Cahu X, Chevallier P, Clavert A, Suarez F, Michallet M, Vincent L, Vigouroux S, Blaise D, Mariette C, Bilger K, Robin M, Yakoub-Agha I, Peffault de Latour R, Mohty M
Hématologie Clinique, CHU Rennes, Hôpital Pontchaillou, Rennes, France.
Hématologie Clinique, CHU Nantes, Hôtel Dieu, Nantes, France.
Bone Marrow Transplant. 2014 Jun;49(6):756-60. doi: 10.1038/bmt.2014.31. Epub 2014 Mar 10.

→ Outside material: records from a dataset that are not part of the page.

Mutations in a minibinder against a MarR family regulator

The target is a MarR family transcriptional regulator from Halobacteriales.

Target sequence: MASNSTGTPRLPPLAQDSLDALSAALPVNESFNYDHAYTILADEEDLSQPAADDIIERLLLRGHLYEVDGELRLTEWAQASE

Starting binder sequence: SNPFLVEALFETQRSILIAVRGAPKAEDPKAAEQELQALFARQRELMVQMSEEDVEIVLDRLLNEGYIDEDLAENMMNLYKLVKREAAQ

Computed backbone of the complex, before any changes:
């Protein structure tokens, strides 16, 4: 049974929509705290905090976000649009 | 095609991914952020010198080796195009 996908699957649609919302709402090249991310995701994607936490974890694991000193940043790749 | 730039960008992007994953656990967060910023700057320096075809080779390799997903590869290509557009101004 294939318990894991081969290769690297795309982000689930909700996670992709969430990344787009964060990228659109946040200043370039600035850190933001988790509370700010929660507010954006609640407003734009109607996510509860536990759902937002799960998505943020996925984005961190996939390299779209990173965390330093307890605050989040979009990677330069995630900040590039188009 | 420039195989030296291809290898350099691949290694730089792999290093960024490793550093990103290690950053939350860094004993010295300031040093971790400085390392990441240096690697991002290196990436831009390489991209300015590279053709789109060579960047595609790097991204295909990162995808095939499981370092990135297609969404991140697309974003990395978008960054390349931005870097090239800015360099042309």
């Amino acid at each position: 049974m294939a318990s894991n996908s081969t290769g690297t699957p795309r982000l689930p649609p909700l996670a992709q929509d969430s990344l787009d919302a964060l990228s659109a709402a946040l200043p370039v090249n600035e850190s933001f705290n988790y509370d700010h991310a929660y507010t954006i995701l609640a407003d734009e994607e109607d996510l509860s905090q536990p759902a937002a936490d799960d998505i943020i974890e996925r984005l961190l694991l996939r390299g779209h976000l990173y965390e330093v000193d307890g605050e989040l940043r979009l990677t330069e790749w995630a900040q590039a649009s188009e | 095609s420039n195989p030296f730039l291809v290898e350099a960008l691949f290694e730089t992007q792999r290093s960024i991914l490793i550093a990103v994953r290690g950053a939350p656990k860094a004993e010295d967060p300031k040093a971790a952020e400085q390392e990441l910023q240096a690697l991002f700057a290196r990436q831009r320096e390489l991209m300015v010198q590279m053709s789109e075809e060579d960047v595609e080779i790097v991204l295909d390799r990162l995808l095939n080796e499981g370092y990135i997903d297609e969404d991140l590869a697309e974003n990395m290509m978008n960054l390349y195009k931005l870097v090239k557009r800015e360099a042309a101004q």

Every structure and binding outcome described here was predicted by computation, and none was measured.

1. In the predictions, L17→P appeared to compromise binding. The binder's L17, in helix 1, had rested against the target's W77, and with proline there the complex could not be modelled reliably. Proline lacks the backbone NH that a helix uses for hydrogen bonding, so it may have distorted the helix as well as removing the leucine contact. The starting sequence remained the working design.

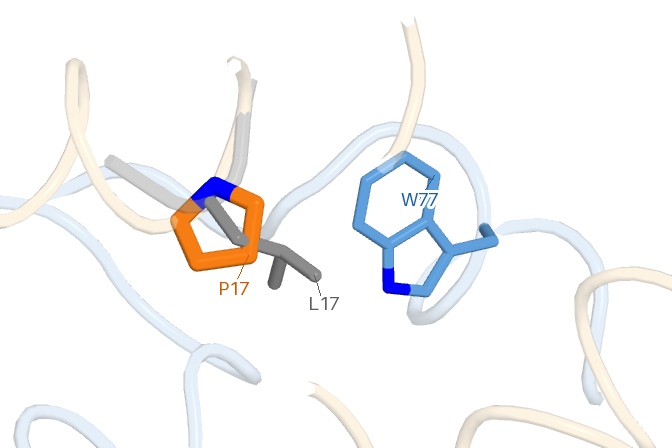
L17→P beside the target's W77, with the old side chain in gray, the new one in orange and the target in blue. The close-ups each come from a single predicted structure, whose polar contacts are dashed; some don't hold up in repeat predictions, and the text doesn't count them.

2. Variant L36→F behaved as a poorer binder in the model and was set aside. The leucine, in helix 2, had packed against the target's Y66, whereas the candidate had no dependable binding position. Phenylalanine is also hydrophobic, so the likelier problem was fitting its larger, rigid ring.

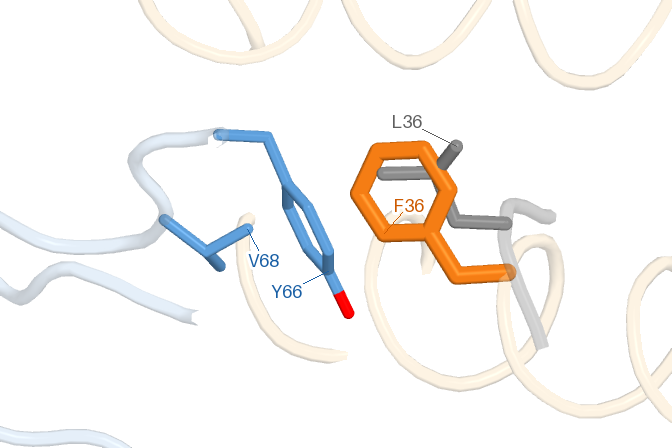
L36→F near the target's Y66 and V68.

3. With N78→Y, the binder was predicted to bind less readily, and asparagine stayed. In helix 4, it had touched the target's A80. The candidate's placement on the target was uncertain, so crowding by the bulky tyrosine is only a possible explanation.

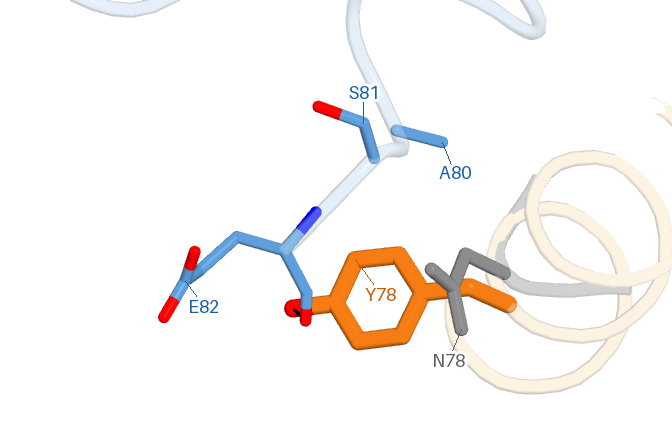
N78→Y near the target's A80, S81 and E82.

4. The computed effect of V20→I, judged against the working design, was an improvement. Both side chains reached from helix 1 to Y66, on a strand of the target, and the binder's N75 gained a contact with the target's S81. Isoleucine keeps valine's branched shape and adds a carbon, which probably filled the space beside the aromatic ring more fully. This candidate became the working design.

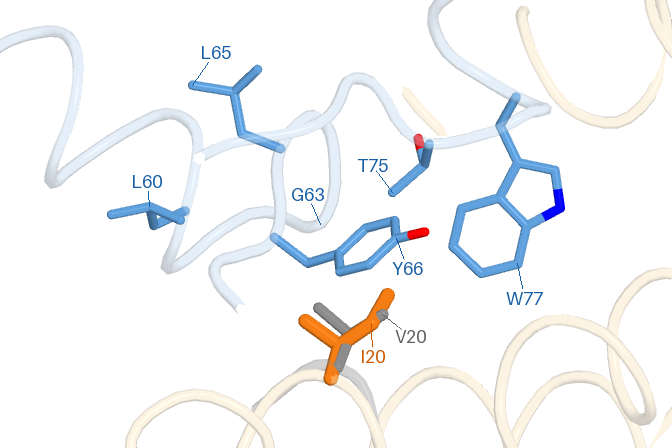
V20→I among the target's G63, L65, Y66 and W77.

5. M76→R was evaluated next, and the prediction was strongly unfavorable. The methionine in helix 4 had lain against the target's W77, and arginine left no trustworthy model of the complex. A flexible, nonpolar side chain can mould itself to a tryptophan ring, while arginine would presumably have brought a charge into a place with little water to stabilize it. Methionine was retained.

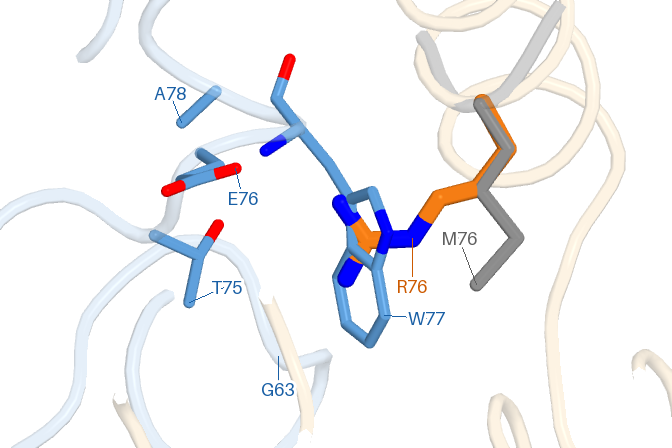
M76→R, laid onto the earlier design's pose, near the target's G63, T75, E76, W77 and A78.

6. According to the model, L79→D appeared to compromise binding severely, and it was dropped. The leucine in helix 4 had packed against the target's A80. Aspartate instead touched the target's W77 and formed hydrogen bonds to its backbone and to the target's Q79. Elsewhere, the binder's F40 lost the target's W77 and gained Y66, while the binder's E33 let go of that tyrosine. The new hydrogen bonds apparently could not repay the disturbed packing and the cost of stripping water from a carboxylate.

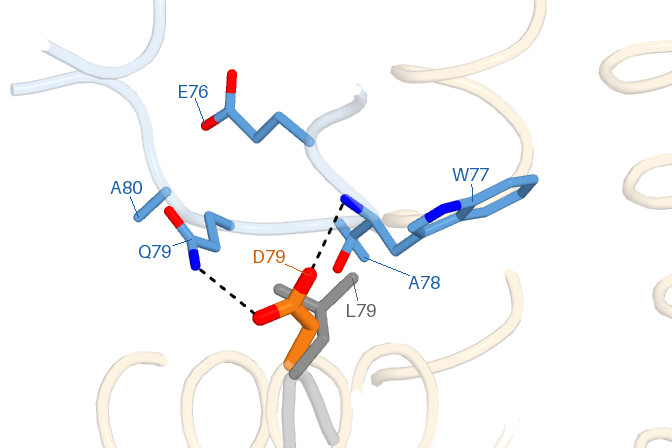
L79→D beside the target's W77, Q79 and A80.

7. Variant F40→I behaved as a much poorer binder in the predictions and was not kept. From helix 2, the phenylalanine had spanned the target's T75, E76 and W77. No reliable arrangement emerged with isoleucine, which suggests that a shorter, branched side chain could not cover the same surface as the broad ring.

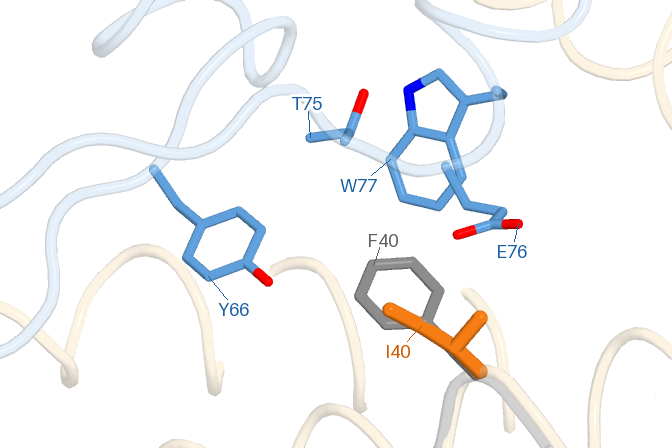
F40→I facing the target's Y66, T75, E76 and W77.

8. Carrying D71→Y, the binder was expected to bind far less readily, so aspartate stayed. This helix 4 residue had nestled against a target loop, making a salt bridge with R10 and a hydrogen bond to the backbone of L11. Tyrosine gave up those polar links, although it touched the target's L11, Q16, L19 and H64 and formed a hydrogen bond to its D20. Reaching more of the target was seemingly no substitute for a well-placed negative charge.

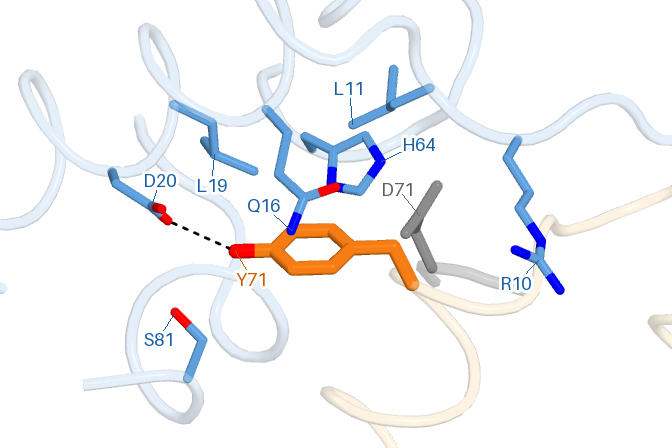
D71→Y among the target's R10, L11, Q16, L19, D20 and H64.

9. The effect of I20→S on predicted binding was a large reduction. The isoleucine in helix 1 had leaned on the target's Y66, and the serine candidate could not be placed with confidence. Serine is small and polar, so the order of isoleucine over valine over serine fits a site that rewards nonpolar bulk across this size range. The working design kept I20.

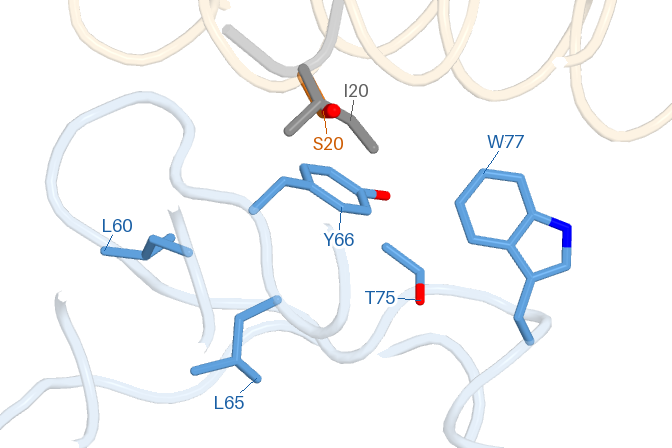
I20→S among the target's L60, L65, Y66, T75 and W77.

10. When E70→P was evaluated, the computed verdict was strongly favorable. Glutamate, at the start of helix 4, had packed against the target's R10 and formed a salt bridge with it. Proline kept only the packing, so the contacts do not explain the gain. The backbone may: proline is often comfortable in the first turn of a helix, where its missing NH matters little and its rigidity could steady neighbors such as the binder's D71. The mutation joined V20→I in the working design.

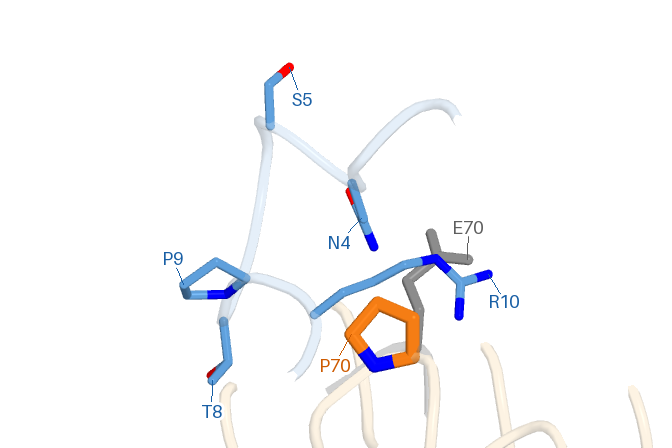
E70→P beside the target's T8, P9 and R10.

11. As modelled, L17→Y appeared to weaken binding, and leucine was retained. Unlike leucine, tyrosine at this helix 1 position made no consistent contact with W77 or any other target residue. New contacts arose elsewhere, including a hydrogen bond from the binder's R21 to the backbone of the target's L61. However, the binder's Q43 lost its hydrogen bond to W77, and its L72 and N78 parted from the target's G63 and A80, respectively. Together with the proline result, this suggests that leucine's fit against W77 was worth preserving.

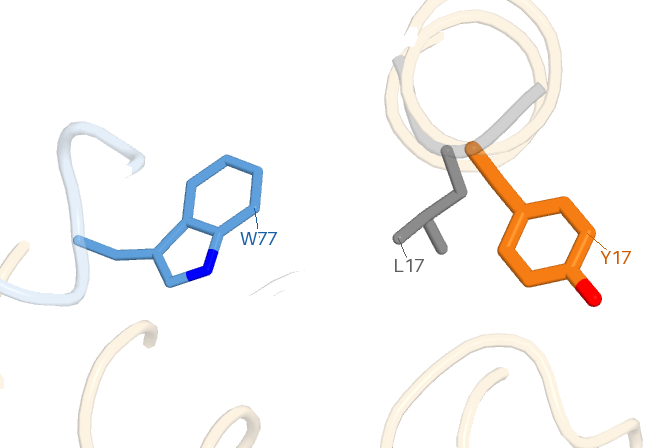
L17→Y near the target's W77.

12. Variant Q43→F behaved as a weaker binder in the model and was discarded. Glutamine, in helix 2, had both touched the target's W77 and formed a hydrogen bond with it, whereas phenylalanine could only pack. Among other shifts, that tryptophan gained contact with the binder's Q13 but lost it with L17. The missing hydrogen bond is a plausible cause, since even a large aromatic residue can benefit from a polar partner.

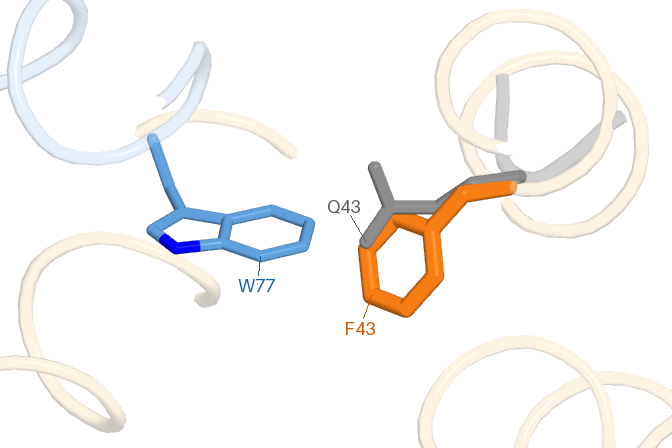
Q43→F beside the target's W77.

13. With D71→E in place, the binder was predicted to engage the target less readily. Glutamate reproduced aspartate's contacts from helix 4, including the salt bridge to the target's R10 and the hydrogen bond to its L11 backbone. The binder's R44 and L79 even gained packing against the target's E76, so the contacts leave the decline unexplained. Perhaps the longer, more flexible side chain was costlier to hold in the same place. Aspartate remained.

Progression of Philadelphia-negative myeloproliferative (MPN) or myelodysplastic/myeloproliferative neoplasms (MDS/MPN) to acute myeloid leukemia (AML) is an adverse event in the course of the disease. Although allogeneic hematopoietic SCT (allo-SCT) is considered as the only curative therapy, few data exist on the outcome of patients with Philadelphia-negative MPN or MDS/MPN in blast phase who received an allo-SCT. Sixty patients were included in this retrospective study. AML was secondary to an MPN in 43 cases, whereas AML evolved from an MDS/MPN in 17 cases. Patients received allo-SCT in CR or advanced disease in 26 cases and 34 cases, respectively. With a median follow-up of 31 months (range, 25-44), OS and leukemia-free survival (LFS) were, respectively, 18% and 9% at 3 years. CR at transplant was associated with an improved LFS in univariate and multivariate analysis. The 3-year LFS was 18% for patients undergoing allo-SCT in CR versus 3% in advanced disease (P=0.008). Absence of thrombosis and an intermediate or favorable AML karyotype were associated with an improved outcome for patients who received allo-SCT in CR. New strategies are needed to improve the outcome of patients with MPN-MDS/MPN in blast phase.
费城染色体阴性骨髓增殖性肿瘤(MPN)或骨髓增生异常/骨髓增殖性肿瘤(MDS/MPN)进展为急性髓系白血病(AML)是疾病过程中的不良事件。尽管异基因造血干细胞移植(allo-SCT)被认为是唯一的治愈性疗法,但关于处于原始细胞期的费城染色体阴性MPN或MDS/MPN患者接受allo-SCT后的结局数据很少。本回顾性研究纳入了60例患者。43例AML继发于MPN,而17例AML由MDS/MPN演变而来。患者分别在完全缓解(CR)期或疾病进展期接受allo-SCT,其中26例处于CR期,34例处于疾病进展期。中位随访时间为31个月(范围25 - 44个月),3年总生存期(OS)和无白血病生存期(LFS)分别为18%和9%。在单因素和多因素分析中,移植时处于CR期与改善的LFS相关。处于CR期接受allo-SCT的患者3年LFS为18%,而处于疾病进展期的患者为3%(P = 0.008)。对于在CR期接受allo-SCT的患者,无血栓形成以及AML核型为中间型或良好型与较好的结局相关。需要新的策略来改善处于原始细胞期的MPN - MDS/MPN患者的结局。